New York City, Union Square; East West Living, one of Manhattan’s few spiritual bookstores has made efforts to downsize the expense of its cafe as to increase revenue storewide and battle the effects of the economy. A move from a full kitchen to snack and beverage options has resulted in cut hours and lay-offs for café employees.
“We are moving away from preparing our own food to reduce overhead costs. It works out more cost effective to have the food prepared by an outside location then in the store, “ Ronn Goodmen, East west’s “IT Manger,” has been an employee for 6 months and oversees store operations. The transition from preparation-based- food made on the premises to snack food imported from other business has resulted in the lay-off of the chef and cut hours for the café’s four employees.

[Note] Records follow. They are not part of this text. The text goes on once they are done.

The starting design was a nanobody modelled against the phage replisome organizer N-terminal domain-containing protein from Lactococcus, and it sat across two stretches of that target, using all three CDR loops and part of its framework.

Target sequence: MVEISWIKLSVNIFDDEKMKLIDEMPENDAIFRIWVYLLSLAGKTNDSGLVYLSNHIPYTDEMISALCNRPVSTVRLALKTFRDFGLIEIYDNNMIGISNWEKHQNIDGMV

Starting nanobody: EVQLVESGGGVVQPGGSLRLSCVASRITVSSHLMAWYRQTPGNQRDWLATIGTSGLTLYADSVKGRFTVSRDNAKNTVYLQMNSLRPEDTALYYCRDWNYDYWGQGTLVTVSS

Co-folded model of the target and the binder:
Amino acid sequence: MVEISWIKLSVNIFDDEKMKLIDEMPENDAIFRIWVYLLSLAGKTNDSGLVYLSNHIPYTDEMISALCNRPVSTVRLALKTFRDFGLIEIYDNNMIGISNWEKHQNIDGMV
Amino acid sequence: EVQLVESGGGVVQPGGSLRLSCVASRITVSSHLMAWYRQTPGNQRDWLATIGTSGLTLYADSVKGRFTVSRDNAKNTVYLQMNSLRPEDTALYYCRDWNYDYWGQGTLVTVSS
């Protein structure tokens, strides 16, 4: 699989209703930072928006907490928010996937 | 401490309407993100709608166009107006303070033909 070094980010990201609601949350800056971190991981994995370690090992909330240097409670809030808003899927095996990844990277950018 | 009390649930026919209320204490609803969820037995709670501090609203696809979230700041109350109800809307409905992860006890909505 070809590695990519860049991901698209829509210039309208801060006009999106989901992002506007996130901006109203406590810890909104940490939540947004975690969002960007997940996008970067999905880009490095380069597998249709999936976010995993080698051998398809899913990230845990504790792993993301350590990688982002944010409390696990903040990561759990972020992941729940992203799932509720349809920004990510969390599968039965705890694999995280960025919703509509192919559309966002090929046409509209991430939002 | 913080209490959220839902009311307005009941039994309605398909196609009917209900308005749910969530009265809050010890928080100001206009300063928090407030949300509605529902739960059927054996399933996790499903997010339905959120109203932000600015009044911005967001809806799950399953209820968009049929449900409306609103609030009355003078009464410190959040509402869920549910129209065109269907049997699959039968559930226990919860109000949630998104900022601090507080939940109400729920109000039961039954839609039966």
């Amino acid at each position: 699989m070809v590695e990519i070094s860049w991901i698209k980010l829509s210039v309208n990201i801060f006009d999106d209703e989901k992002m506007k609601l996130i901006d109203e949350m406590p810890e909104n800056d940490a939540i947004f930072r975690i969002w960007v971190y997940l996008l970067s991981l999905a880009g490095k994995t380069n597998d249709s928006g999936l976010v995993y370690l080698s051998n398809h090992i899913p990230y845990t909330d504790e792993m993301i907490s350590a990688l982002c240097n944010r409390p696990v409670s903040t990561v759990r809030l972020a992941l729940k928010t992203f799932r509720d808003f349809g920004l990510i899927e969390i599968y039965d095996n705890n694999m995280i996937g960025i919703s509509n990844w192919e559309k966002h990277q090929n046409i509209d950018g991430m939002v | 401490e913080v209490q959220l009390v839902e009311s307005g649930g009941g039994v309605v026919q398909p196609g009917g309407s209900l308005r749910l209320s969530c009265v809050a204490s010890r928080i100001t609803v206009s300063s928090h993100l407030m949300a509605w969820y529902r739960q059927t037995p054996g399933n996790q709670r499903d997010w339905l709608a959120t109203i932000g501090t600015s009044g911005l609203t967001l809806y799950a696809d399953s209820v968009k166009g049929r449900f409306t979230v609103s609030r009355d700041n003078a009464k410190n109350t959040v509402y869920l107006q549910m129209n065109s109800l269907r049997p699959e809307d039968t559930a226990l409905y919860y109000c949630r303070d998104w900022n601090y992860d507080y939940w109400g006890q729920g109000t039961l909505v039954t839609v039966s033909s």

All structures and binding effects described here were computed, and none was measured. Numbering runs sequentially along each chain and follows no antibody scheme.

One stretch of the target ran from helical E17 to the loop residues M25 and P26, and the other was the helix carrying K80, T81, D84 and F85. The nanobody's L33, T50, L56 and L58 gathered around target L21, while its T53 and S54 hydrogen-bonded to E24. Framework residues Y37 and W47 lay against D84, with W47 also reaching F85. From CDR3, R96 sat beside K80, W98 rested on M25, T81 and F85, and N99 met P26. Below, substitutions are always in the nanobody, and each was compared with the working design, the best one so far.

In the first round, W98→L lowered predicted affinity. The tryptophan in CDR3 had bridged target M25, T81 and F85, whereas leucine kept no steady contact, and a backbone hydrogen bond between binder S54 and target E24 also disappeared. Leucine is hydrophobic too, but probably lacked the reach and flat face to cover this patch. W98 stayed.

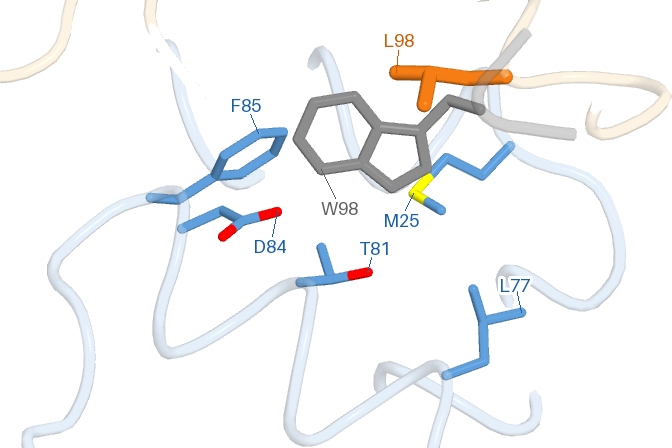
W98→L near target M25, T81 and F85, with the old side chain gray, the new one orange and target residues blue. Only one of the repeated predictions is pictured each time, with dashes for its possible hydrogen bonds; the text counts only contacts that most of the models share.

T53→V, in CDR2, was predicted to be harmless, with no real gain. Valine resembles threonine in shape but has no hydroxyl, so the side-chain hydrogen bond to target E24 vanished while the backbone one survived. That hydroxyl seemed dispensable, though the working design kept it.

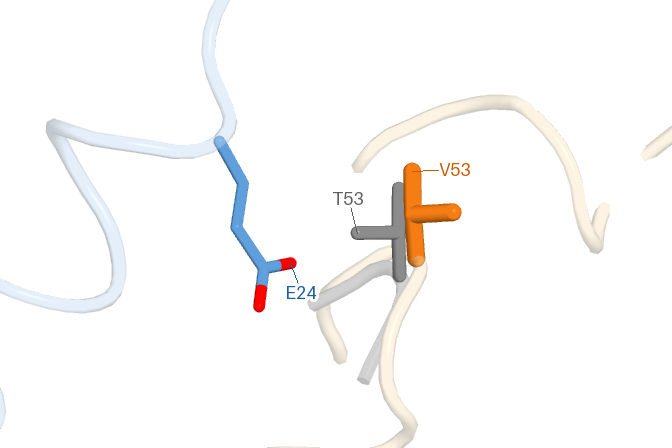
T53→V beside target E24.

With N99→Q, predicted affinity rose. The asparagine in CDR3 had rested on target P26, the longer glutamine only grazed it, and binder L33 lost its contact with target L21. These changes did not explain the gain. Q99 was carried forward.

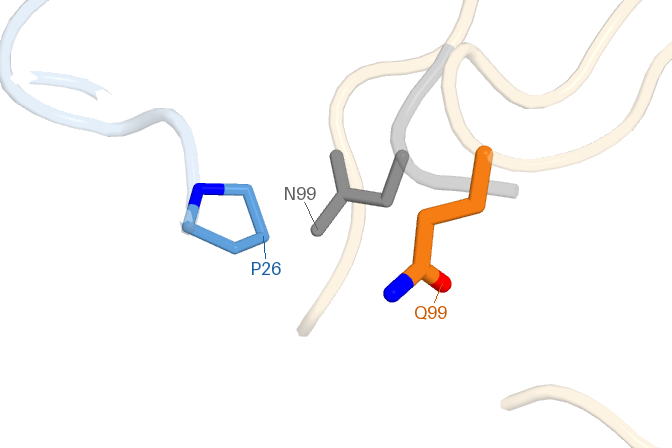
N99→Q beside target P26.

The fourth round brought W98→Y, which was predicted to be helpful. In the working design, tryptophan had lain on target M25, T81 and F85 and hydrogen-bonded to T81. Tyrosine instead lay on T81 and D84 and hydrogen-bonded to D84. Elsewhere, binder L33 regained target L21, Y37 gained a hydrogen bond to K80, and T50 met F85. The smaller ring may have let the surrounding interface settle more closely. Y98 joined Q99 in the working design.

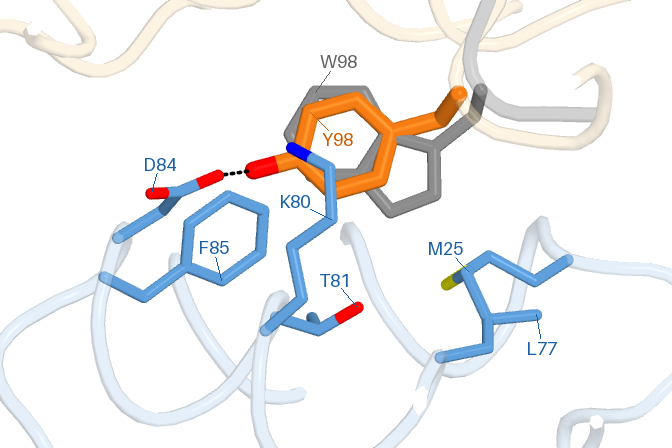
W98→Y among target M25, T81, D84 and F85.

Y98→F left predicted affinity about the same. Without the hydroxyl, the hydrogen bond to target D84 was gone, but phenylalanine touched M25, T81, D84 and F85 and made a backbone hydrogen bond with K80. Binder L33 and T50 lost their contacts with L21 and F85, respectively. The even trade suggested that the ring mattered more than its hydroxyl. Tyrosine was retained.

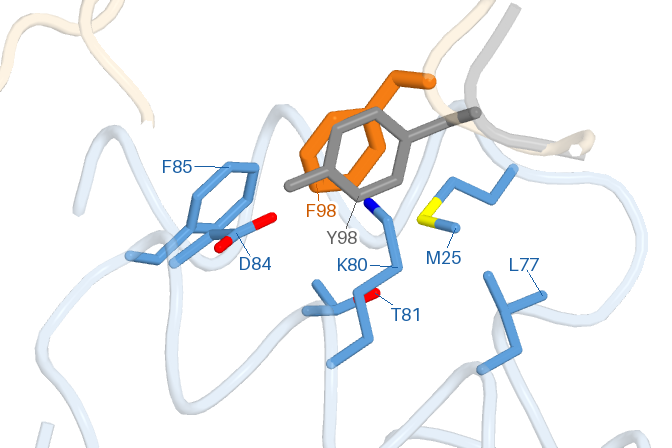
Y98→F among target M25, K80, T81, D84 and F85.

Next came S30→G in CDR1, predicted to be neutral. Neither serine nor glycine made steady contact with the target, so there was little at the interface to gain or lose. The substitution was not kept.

“In running any business the major challenges are with making sure your staff, clients and customers are happy. During this time in the economy its the struggle of balancing the two,” Khadijah Farmer, the Café Operations Manager said. Farmer, 30, a New York native has worked at East West Living as the Café Manager for the past three years. The main concern with the café in relation to the store as a whole was that the café wasn’t bringing in much of a profit. Roughly a $1000 was being spent weekly to supply the café with the necessities to prepare a full selection of vegan and vegetarian meal options. The flow of customers was inconsistent, which meant that fully prepared food would often go to waste and extra employees would work shifts with little to no customer interaction.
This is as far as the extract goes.